DU WIRST DICH NOCH WUNDERN …
»Du wirst dich noch wundern!« klingt nach leichter Drohung. Unterschwellig zumindest. »Sie werden sich noch wundern, was alles möglich ist!« Das erinnert uns doch an etwas. Ja richtig! Dieser Satz ist 2016 einem der Kandidaten für das höchste Amt im Staat im Wahlkampf in einem der vielen, zumeist lähmenden TV-Duelle herausgerutscht. Oder er hat es absichtlich gesagt. Ist ja egal. Als ich um die 30 Jahre alt war, hat meine Mutter mich unter anderem mit dem häufig verwendeten Satz »Du wirst dich noch wundern!« genervt. Sie meinte damit, dass ich mich wundern würde, wie schnell und schneller die Zeit vergeht, je älter ich werde. Ich musste jedes Mal milde lächeln und dachte in Richtung meiner Mama: Na ja, du hast vermutlich viel versäumt in deinem Leben, zahlreiche Vorsätze nicht realisiert, dir viele Wünsche nicht erfüllt, das ist die Frustration des »Mittelalters« (sie war damals 66 – da fängt das Leben doch erst an, oder?), die dich umfängt, und je älter du wirst, desto intensiver werden die Gefühle des Versäumt-Habens und ähnliche gespürte Defizite. Vermeintliche. »Du wirst dich noch wundern!«, meinte sie oft und öfter. Und ich habe mich tatsächlich gewundert.

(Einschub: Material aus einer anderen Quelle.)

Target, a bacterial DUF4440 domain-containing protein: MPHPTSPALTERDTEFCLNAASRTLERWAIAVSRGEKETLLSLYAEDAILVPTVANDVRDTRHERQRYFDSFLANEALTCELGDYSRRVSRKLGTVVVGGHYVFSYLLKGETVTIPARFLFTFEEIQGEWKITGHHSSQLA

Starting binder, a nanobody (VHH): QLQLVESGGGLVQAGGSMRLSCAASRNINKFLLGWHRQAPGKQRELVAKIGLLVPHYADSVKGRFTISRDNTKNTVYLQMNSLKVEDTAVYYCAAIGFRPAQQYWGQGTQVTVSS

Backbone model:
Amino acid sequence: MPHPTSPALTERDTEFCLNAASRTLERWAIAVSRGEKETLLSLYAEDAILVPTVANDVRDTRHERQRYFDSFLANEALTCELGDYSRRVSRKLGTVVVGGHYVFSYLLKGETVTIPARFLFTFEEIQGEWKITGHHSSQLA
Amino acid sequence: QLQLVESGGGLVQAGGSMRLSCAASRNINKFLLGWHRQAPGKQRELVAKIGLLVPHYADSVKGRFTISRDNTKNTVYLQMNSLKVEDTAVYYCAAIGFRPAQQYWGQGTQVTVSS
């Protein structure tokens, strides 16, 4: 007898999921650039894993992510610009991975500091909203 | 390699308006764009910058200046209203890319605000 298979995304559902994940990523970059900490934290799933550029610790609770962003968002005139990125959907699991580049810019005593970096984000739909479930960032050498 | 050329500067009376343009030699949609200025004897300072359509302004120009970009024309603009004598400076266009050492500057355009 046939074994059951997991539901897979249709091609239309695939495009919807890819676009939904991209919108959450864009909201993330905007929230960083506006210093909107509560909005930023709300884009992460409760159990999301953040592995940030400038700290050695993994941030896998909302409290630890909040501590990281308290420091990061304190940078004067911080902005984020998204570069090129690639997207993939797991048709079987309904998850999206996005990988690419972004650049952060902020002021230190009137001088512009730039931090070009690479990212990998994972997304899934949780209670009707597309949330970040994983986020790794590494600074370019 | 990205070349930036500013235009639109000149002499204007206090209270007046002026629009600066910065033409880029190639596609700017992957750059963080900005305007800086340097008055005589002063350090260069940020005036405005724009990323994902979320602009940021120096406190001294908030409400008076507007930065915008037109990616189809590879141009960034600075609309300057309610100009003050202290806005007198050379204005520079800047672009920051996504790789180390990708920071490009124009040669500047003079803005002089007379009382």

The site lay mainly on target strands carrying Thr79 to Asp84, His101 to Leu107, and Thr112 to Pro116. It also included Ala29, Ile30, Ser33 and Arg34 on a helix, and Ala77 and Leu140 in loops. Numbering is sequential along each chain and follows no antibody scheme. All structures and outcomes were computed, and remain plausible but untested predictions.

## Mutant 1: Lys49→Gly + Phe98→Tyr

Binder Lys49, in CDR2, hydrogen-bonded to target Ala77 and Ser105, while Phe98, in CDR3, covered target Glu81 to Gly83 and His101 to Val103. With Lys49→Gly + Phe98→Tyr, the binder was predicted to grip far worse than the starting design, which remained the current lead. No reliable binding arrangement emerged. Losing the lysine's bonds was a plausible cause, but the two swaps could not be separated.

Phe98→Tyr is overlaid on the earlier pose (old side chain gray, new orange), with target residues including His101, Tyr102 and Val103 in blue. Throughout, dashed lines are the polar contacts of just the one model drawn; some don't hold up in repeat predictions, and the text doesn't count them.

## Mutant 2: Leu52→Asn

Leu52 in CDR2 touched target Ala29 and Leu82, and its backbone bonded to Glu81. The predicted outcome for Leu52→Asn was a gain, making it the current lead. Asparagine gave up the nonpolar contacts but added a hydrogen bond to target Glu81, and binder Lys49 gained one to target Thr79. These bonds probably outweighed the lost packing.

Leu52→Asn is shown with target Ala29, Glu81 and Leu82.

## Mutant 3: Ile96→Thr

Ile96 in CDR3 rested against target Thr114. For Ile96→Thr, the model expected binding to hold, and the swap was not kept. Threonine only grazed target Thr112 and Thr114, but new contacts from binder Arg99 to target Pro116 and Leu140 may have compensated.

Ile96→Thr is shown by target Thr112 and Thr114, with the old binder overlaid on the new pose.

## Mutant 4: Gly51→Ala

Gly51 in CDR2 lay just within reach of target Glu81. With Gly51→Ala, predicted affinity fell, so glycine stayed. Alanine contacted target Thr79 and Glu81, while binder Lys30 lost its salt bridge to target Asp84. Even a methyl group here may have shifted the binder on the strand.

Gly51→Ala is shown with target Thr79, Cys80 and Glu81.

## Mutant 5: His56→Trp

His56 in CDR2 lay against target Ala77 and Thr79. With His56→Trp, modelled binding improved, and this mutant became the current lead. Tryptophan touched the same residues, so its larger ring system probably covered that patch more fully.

Wenn ich zurückdenke, kommt mir das Zeitvergehen, das überraschend schnelle Vorbeiziehen von Tagen, Wochen, Monaten und Jahren, gefühlt als Fünfjahres-Sprünge vor. Nicht nur mir scheint, dass die Zeit beziehungsweise das Zeitempfinden ein anderes, ein Differenzierteres geworden ist. Es hat sich in eine Achterbahnfahrt light verwandelt. Und heute, mit 60 Jahren, rast die Zeit dahin, auch wenn ich mir meine persönlichen Zeitinseln nicht nehmen lasse, sie im Gegenteil erweitere. Auch wenn ich in der Lage bin, zu entspannen, zu ruhen, innezuhalten, nachzudenken. Also nicht einfach dahinzuleben oder -zuvegetieren … nein, ich lebe meine Zeit bewusst, und trotzdem geht es so schnell dahin. Und ja: Es ist meine Zeit. Die Endlichkeit des Daseins wird mir immer bewusster. Nicht zuletzt deshalb, weil sich regelmäßig und immer öfter Bekannte, Freunde, Verwandte von dieser Erde verabschieden. Sei es durch Krankheit, manchmal durch Unfälle, relativ gehäuft durch plötzlichen Herztod oder Aneurysma. Unlängst sagte ein Bekannter in meinem Alter: »Die Einschüsse kommen näher.« Ich verstand nicht gleich, was er damit meinte, aber er hatte natürlich recht: Je älter wir werden, desto mehr Menschen sterben in unserem Umfeld, auch wenn man es nicht wahrhaben will. Die Einschüsse kommen näher und vor allem unerwartet.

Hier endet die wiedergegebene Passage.